> _DATA SHOWN_:
#####

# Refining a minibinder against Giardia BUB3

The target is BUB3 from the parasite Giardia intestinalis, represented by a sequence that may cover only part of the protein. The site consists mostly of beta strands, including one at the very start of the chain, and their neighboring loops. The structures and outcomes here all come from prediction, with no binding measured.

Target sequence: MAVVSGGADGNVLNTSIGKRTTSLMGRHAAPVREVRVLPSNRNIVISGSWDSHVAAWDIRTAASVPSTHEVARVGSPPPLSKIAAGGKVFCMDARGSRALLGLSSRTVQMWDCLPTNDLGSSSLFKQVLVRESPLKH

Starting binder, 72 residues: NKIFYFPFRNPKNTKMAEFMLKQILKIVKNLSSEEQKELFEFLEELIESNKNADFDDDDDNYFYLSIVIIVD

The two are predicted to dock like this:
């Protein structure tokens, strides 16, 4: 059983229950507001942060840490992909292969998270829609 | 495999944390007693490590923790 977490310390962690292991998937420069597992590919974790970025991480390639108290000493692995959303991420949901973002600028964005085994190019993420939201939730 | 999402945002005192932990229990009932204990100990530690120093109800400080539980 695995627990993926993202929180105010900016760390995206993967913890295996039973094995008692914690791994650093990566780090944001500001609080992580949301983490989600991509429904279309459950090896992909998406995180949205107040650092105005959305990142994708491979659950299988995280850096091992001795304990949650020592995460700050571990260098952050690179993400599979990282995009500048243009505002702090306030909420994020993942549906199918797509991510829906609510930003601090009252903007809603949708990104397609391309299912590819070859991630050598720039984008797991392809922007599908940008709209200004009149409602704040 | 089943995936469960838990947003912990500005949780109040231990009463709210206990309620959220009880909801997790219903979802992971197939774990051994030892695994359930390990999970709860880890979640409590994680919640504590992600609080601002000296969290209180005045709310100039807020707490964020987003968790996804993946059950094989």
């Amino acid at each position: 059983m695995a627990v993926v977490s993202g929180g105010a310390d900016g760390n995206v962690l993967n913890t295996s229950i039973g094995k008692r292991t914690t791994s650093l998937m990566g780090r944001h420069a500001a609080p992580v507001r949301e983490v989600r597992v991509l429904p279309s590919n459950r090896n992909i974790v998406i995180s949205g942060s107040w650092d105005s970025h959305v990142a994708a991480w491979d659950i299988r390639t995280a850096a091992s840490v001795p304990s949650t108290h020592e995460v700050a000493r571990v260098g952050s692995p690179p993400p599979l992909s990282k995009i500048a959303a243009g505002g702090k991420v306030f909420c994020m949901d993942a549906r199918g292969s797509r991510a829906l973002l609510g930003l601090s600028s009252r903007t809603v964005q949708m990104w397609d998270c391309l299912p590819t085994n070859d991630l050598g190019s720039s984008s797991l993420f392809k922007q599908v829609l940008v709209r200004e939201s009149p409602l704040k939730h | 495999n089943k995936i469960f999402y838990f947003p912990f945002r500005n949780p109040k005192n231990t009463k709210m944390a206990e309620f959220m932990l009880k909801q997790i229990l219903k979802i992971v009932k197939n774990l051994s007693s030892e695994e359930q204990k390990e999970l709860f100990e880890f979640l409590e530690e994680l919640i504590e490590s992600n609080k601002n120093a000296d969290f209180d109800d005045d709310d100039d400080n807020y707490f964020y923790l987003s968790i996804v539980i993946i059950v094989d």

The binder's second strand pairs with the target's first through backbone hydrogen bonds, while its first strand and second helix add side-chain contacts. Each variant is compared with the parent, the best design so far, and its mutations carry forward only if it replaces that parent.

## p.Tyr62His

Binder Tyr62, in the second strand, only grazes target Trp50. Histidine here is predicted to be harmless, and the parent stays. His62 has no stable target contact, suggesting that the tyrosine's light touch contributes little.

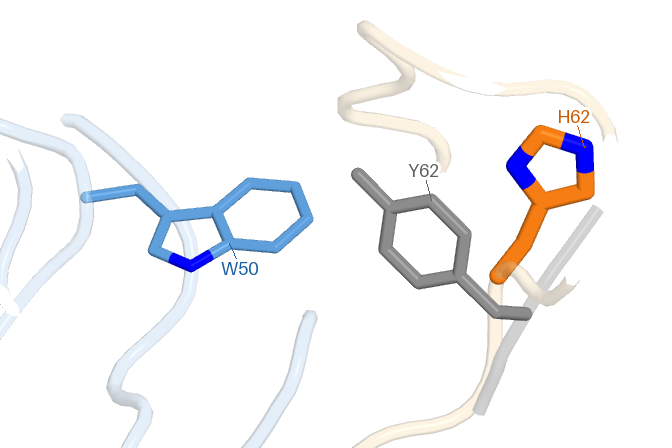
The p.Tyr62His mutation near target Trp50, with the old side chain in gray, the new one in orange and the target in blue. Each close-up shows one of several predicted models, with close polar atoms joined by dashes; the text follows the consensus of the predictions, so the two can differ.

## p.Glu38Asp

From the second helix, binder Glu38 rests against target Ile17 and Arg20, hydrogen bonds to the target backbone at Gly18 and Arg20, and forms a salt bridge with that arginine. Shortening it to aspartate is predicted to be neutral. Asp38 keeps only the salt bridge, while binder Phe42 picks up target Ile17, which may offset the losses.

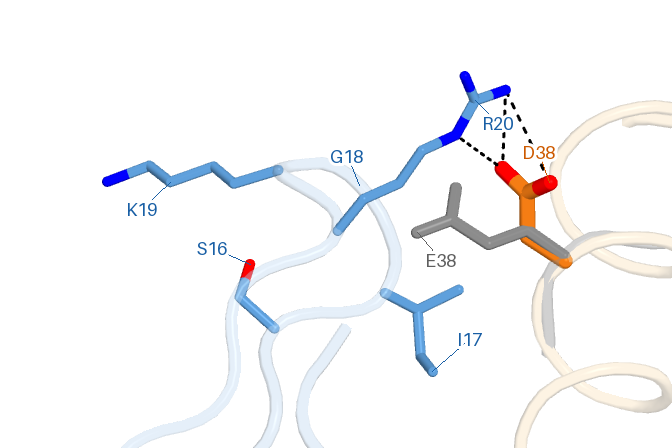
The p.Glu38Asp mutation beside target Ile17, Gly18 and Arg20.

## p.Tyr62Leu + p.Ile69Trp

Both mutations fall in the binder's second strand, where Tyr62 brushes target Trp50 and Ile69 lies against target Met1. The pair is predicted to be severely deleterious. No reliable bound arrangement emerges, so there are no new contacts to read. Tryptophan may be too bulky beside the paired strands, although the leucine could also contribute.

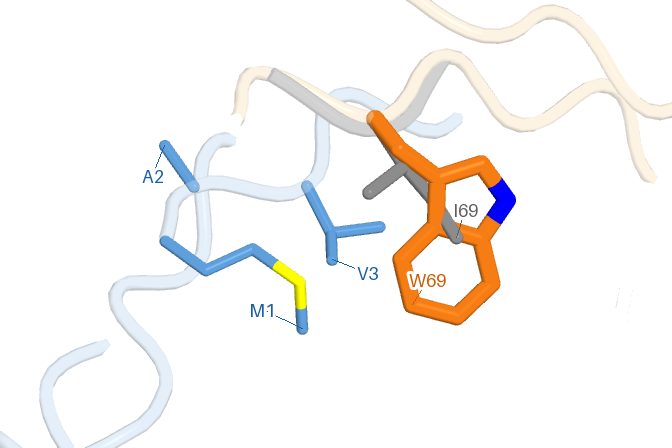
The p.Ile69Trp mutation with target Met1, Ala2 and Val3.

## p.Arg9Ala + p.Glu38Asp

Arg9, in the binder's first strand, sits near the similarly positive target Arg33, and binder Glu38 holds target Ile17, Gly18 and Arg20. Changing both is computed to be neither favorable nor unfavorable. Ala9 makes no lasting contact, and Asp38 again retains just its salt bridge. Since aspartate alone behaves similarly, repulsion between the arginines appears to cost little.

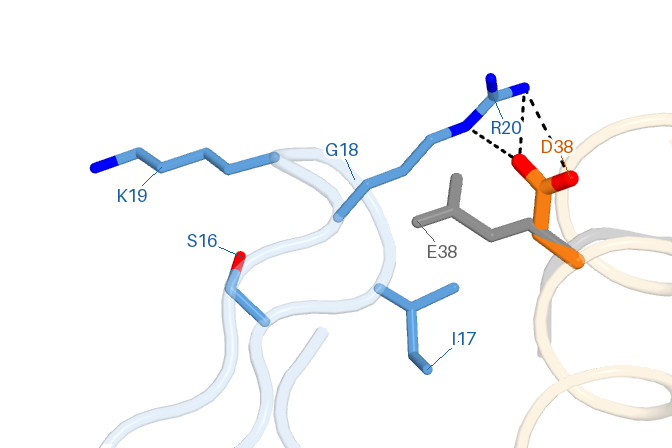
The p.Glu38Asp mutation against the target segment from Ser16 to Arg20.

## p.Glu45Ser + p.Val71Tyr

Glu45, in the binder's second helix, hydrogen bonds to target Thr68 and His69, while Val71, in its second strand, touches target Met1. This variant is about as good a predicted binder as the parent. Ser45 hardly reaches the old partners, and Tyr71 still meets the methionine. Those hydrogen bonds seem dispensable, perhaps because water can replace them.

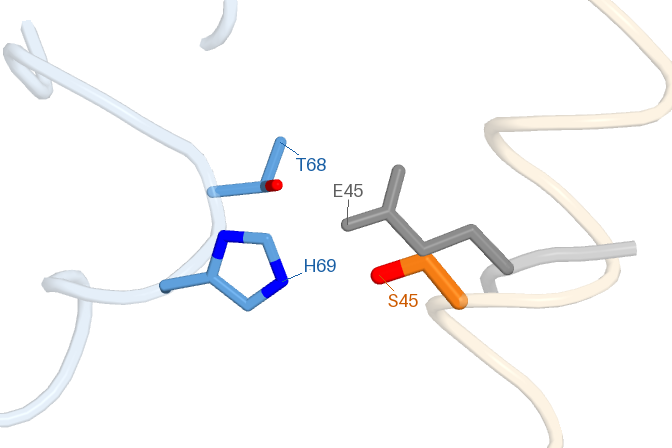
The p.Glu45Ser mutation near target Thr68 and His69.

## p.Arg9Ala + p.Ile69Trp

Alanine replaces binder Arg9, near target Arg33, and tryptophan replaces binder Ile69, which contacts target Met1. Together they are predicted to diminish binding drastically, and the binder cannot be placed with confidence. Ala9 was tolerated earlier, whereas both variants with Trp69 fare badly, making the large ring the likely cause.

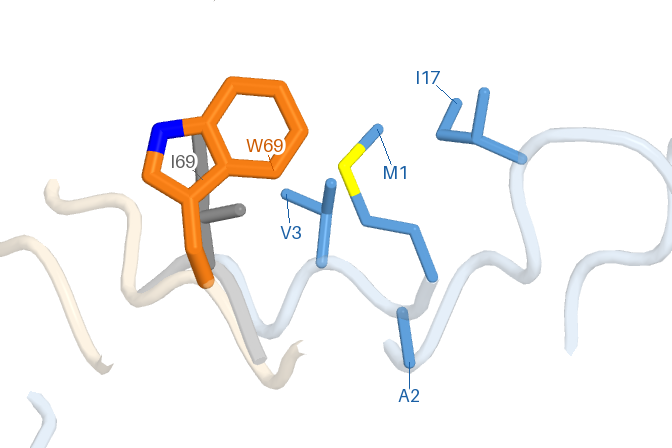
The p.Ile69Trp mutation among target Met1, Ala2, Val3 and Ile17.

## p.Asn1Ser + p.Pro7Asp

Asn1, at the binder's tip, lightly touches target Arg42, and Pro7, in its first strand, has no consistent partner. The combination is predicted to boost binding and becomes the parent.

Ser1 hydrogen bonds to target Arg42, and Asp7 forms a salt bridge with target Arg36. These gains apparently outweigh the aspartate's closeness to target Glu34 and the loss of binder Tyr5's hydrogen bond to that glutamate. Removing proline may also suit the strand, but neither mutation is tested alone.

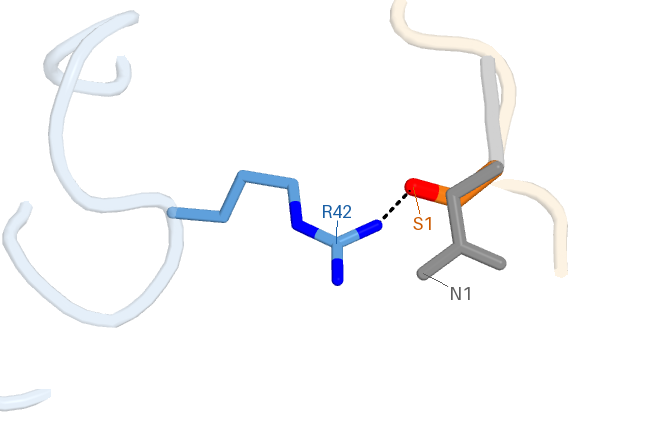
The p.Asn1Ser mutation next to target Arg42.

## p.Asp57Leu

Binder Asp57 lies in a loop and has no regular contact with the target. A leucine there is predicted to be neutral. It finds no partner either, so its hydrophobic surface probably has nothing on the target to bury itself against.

#####

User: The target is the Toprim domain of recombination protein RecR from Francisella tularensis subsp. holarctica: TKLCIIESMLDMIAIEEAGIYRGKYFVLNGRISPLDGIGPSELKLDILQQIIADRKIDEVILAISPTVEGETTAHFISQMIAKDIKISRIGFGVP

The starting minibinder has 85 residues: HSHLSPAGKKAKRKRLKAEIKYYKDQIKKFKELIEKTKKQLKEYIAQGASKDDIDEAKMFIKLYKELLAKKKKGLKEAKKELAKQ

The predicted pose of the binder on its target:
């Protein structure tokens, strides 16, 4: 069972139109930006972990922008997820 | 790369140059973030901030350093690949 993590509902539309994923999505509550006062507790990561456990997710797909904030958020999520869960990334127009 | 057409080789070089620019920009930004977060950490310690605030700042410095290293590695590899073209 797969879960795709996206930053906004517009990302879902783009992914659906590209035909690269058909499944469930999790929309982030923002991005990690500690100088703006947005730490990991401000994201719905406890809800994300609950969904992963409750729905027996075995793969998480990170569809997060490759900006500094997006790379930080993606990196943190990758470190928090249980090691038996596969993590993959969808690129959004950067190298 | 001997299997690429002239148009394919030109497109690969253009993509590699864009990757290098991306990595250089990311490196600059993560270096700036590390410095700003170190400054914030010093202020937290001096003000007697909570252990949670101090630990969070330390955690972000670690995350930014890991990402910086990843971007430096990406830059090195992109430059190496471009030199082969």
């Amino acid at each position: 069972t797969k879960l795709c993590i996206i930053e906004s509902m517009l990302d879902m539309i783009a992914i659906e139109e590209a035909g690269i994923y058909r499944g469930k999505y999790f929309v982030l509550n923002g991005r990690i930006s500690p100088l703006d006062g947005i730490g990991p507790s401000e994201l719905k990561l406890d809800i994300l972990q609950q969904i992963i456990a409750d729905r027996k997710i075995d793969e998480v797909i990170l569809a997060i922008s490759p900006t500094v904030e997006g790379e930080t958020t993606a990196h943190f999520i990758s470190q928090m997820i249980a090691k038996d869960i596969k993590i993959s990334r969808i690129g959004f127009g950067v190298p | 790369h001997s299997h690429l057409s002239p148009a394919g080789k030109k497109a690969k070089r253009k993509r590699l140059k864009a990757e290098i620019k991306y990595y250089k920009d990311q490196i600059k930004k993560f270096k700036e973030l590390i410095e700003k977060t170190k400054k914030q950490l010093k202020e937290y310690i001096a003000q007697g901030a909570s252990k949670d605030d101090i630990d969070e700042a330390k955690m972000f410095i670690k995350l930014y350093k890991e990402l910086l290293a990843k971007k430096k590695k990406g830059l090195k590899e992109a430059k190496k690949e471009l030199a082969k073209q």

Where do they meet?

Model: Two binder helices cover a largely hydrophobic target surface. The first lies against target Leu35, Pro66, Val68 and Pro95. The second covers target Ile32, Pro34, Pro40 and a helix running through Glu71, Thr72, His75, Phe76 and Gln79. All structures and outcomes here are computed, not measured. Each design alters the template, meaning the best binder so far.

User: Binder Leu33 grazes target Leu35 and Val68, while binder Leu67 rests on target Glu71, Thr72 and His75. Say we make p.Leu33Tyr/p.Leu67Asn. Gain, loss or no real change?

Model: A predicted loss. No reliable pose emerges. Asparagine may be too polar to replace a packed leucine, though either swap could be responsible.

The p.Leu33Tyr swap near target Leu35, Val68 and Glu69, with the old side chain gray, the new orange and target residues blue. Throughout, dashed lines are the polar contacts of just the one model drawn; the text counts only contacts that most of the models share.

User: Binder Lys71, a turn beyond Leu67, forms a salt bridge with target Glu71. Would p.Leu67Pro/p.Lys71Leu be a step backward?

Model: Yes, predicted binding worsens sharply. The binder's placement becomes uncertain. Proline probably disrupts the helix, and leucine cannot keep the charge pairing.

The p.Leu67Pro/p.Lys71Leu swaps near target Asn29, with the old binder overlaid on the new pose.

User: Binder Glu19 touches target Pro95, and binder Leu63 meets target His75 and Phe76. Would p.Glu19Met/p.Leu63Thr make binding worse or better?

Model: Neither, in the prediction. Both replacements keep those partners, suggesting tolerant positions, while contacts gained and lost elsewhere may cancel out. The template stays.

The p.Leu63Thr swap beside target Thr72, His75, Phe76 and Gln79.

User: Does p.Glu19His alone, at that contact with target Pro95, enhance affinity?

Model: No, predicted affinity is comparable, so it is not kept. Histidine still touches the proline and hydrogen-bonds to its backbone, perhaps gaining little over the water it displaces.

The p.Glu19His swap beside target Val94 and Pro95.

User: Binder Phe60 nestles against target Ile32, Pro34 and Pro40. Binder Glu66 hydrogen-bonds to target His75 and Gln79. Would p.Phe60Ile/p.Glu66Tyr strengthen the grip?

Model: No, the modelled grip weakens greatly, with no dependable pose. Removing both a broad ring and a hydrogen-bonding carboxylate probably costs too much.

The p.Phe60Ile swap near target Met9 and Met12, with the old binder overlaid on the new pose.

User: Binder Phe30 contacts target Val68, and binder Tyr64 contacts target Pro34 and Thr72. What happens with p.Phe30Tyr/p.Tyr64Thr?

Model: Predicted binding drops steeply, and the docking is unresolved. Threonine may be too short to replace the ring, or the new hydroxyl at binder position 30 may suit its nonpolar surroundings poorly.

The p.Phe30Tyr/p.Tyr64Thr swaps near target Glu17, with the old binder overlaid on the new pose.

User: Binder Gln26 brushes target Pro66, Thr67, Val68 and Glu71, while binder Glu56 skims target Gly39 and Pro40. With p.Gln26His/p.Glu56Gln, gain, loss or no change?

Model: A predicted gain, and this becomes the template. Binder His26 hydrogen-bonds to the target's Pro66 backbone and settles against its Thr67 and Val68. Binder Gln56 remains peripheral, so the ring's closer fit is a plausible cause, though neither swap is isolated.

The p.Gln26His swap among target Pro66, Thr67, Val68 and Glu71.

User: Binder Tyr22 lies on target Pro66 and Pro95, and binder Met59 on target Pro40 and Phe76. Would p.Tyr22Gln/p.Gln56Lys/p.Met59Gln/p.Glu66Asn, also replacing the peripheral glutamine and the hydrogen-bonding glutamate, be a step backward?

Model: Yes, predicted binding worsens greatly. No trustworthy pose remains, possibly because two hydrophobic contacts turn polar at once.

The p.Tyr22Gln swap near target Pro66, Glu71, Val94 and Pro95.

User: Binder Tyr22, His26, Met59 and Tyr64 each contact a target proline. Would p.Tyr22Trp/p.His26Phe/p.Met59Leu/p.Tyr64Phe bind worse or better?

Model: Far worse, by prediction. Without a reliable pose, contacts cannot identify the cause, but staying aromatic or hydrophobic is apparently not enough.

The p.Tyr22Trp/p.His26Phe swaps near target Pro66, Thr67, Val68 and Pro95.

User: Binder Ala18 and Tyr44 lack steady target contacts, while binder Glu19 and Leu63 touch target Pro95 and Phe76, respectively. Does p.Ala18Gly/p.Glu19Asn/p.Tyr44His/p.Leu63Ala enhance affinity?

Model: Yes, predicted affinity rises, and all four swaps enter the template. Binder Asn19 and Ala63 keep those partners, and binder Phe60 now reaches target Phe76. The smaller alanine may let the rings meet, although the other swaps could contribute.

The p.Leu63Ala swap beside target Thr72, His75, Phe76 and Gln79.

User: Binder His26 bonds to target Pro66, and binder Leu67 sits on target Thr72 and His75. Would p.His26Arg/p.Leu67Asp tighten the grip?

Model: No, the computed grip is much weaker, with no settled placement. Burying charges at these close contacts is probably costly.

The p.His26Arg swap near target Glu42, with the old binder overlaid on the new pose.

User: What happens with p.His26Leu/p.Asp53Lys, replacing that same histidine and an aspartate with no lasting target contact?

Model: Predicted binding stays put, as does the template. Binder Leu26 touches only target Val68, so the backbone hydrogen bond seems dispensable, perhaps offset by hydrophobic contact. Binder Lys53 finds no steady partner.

#####

> _EXERCISE_: Your answer should be the number of lines in the records that contain the word "minibinder", with nothing added.

> _TASK RESULT_: 2